The first Stanley Kubrick film I ever saw was Dr. Strangelove or: How I Learned to Stop Worrying and Love the Bomb (the title links in this article point to the webpages for the films’ upcoming PFA screenings). I must have been about ten, and I didn’t know it was a Stanley Kubrick film; I didn’t know what director was back then. I but liked this dark satire about the cold war and the fear of nuclear Armageddon very much. I still do. I discussed the movie in more detail last year.
I was not quite 14 when I saw 2001: A Space Odyssey at the Warner Cinerama on Hollywood Blvd. On the huge, deeply-curved screen, it blew me away. I felt like I was in space. This was my first confrontation with film as a serious art form. I instantly became a ardent fan of Stanley Kubrick (and screenplay collaborator Arthur C. Clarke).
But over the years, with each new long-awaited release, I lost my affection for Kubrick’s work. A Clockwork Orange was interesting, but flawed. Barry Lyndon was an unbearable bore. I didn’t bother to see The Shining, despite–or perhaps because–I loved Stephen King’s novel so much. The book worked because King made you care deeply about Jack and his family. By 1980, I had realized that Kubrick didn’t care, and didn’t want you to care, about any of his characters.

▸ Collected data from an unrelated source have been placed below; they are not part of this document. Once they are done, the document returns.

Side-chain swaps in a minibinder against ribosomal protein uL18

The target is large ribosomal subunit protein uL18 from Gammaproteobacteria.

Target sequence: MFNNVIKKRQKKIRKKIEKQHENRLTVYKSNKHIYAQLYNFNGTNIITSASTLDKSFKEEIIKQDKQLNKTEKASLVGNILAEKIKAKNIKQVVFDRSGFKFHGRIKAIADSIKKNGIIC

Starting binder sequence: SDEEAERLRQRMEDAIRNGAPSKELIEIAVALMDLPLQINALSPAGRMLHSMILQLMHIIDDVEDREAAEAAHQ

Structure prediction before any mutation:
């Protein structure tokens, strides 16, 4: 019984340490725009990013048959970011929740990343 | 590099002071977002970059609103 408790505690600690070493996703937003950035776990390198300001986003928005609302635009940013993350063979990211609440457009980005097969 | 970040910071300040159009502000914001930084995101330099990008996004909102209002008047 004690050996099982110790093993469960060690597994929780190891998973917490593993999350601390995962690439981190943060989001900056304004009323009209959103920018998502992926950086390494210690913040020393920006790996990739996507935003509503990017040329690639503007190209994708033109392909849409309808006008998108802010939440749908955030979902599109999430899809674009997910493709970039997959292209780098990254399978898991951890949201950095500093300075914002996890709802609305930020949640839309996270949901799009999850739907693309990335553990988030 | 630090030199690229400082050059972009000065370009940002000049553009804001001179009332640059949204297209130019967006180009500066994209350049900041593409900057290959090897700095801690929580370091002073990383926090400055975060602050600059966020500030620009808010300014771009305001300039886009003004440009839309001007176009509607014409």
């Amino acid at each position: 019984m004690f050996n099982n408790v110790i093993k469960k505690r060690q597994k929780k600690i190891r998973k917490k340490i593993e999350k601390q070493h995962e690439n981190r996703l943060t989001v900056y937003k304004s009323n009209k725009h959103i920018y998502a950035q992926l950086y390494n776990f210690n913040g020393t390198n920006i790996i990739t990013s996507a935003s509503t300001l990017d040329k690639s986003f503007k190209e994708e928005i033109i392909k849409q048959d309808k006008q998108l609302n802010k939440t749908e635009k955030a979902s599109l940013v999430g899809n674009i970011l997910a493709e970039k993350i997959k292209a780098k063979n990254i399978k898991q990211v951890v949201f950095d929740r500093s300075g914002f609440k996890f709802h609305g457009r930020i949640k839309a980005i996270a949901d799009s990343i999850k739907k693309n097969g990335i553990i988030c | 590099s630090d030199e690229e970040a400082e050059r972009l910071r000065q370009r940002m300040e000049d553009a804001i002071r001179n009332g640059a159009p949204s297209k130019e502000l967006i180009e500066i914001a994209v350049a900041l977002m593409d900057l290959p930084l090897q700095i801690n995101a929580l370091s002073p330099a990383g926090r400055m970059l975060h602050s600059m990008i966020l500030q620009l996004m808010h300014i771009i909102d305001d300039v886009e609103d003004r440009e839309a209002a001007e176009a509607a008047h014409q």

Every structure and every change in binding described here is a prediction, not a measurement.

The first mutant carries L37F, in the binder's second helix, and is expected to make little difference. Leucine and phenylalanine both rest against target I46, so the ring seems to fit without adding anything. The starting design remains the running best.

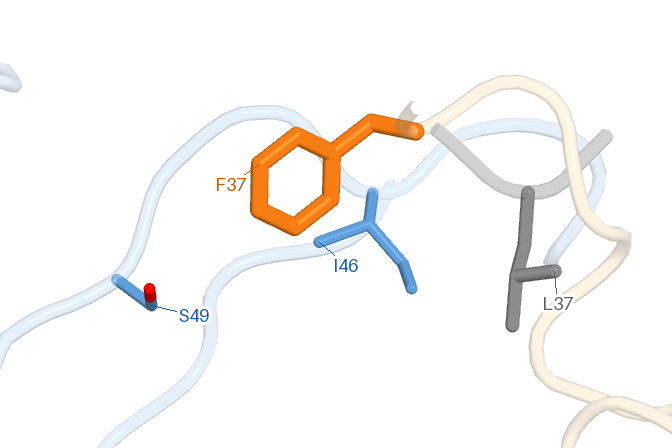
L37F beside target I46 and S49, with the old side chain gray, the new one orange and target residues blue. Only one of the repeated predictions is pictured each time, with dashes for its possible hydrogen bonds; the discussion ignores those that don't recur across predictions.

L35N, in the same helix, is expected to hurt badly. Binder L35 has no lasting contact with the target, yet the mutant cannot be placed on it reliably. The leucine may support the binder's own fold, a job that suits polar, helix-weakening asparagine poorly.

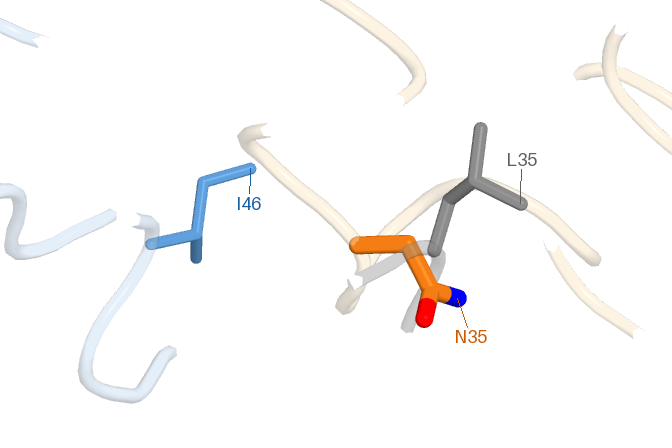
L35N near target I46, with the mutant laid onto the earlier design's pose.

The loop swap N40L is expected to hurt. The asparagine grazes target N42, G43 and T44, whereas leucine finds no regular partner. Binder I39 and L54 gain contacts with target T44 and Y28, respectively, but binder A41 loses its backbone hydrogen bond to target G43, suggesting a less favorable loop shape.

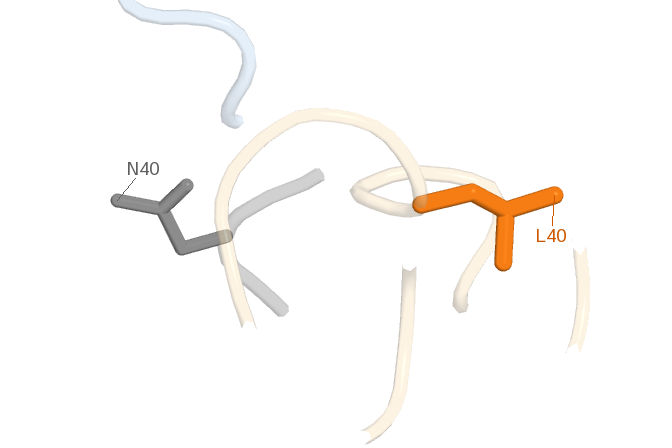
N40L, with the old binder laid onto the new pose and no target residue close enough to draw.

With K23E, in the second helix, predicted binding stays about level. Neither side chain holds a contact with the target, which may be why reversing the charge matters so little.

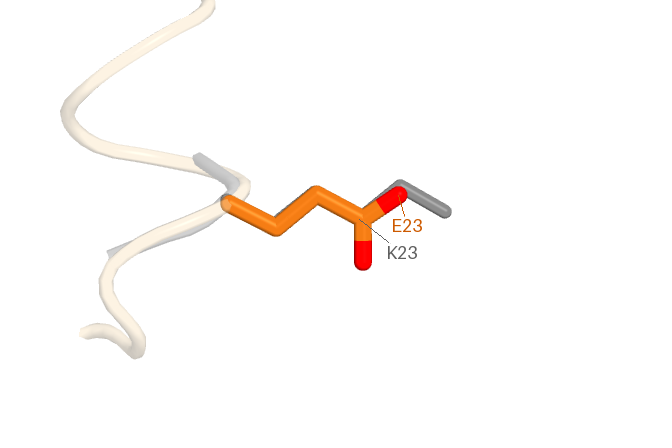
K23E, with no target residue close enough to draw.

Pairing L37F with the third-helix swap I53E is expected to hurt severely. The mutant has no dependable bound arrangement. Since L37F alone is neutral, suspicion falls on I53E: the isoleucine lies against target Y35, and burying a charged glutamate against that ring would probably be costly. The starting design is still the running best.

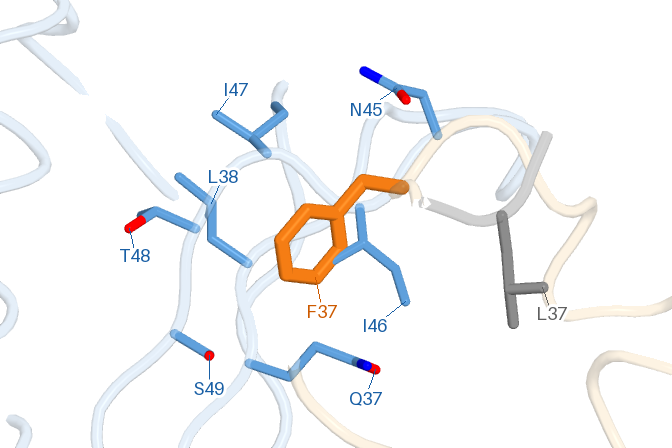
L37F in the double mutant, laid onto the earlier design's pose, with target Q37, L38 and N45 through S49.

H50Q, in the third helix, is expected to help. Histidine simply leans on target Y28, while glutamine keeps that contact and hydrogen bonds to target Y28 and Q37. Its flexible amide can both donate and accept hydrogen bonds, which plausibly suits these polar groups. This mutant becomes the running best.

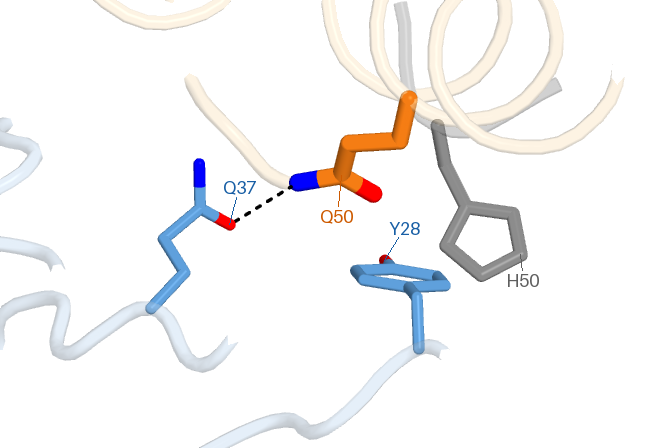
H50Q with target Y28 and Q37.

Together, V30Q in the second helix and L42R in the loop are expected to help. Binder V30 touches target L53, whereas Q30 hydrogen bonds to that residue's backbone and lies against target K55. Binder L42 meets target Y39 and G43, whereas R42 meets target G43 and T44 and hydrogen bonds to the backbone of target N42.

Sometimes, not caring about the characters helped the film. If we had cared about anyone in Strangelove, we wouldn’t have laughed. And the shallow, barely-emotional astronauts of 2001 suggested a dehumanized future.
Kubrick’s best work, in my opinion, came early in his career, before the coldness really took hold. His first Hollywood film, The Killing–easily one of his best–is cool, but not too cold. A brilliant noir about a complex robbery, it’s precise and distant, like much of Kubrick’s work. But the movie seems to like its ill-fated crooks, especially Sterling Hayden as the brains behind the heist.

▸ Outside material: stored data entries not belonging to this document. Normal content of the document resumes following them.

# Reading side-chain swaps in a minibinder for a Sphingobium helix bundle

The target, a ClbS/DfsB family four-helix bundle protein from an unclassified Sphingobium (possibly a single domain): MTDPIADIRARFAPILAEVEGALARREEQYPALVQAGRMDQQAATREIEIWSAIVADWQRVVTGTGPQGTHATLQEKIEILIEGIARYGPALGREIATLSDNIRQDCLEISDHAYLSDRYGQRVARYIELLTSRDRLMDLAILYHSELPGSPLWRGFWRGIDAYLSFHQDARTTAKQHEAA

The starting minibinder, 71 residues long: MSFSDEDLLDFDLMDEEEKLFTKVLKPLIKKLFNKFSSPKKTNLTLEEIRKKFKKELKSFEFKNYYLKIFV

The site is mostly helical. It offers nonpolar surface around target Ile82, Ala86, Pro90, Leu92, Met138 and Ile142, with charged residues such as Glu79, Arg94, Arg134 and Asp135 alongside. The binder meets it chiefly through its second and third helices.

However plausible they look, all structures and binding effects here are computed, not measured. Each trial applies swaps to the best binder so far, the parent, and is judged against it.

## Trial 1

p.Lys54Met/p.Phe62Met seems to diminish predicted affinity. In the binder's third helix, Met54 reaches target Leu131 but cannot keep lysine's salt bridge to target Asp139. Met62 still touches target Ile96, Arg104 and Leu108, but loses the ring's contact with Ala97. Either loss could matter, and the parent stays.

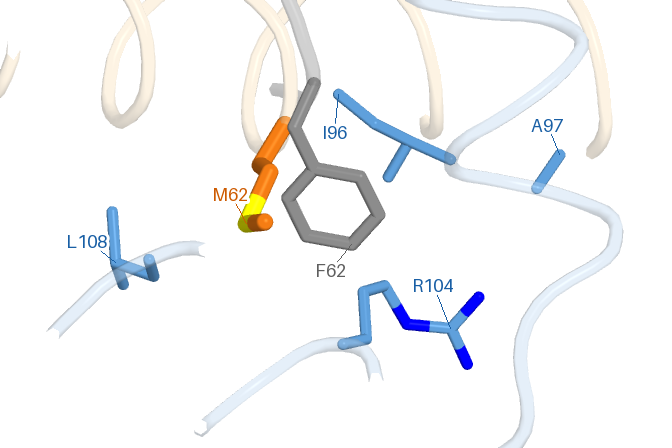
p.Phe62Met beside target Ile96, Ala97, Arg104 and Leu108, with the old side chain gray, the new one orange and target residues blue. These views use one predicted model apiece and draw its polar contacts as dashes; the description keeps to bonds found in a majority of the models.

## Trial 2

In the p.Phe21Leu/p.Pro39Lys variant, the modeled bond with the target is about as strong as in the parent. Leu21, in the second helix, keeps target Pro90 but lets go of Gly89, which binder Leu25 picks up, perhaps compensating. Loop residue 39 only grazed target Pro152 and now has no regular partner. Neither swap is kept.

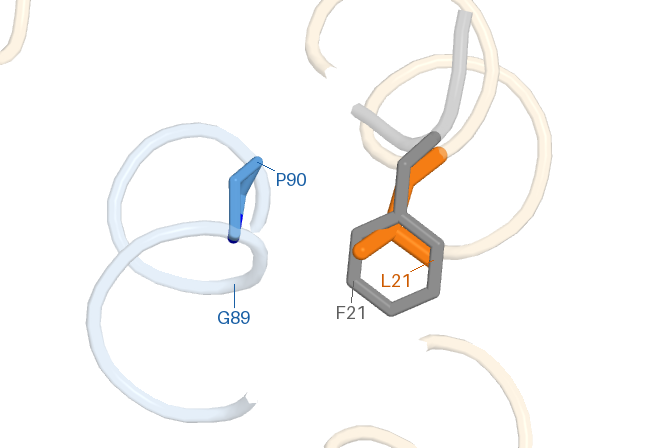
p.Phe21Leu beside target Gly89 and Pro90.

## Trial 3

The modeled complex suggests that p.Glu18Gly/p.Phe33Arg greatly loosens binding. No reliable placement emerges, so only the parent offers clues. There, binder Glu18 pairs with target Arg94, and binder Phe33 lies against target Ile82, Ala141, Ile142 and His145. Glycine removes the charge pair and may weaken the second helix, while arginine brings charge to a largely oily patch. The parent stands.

His next, Paths of Glory, is to my mind his absolute best. A brilliant war and anti-war film, it shows not only the hell of battle but the corruption and heartlessness at the top. But now, for the first time, Kubrick had a really big star–Kirk Douglas. Douglas wasn’t about to play someone that the audience wouldn’t root for, and Kubrick had to alter his screenplay to make the star’s character more of a conventional movie hero. Yes, this was Hollywood commercialism, but in this case, it worked for the quality of the picture.
Kubrick’s other collaboration with Douglas, Spartacus, is easily his warmest work. It doesn’t feel at all like a Stanley Kubrick film. And that’s not surprising, because it really wasn’t one. It wasn’t Kubrick’s idea. He came in a week into production to replace a fired director. He had no say in the screenplay or the casting. At the risk of offending hardcore auteurists, Spartacus was directed by Stanley Kubrick, but it is not a Stanley Kubrick film. And frankly, I think it’s all the better for it.
In the late 1950s, Stanley Kubrick was a brilliant, young, promising filmmaker. But a decade later, he seemed to have lost his touch with humanity. He had become a photographer.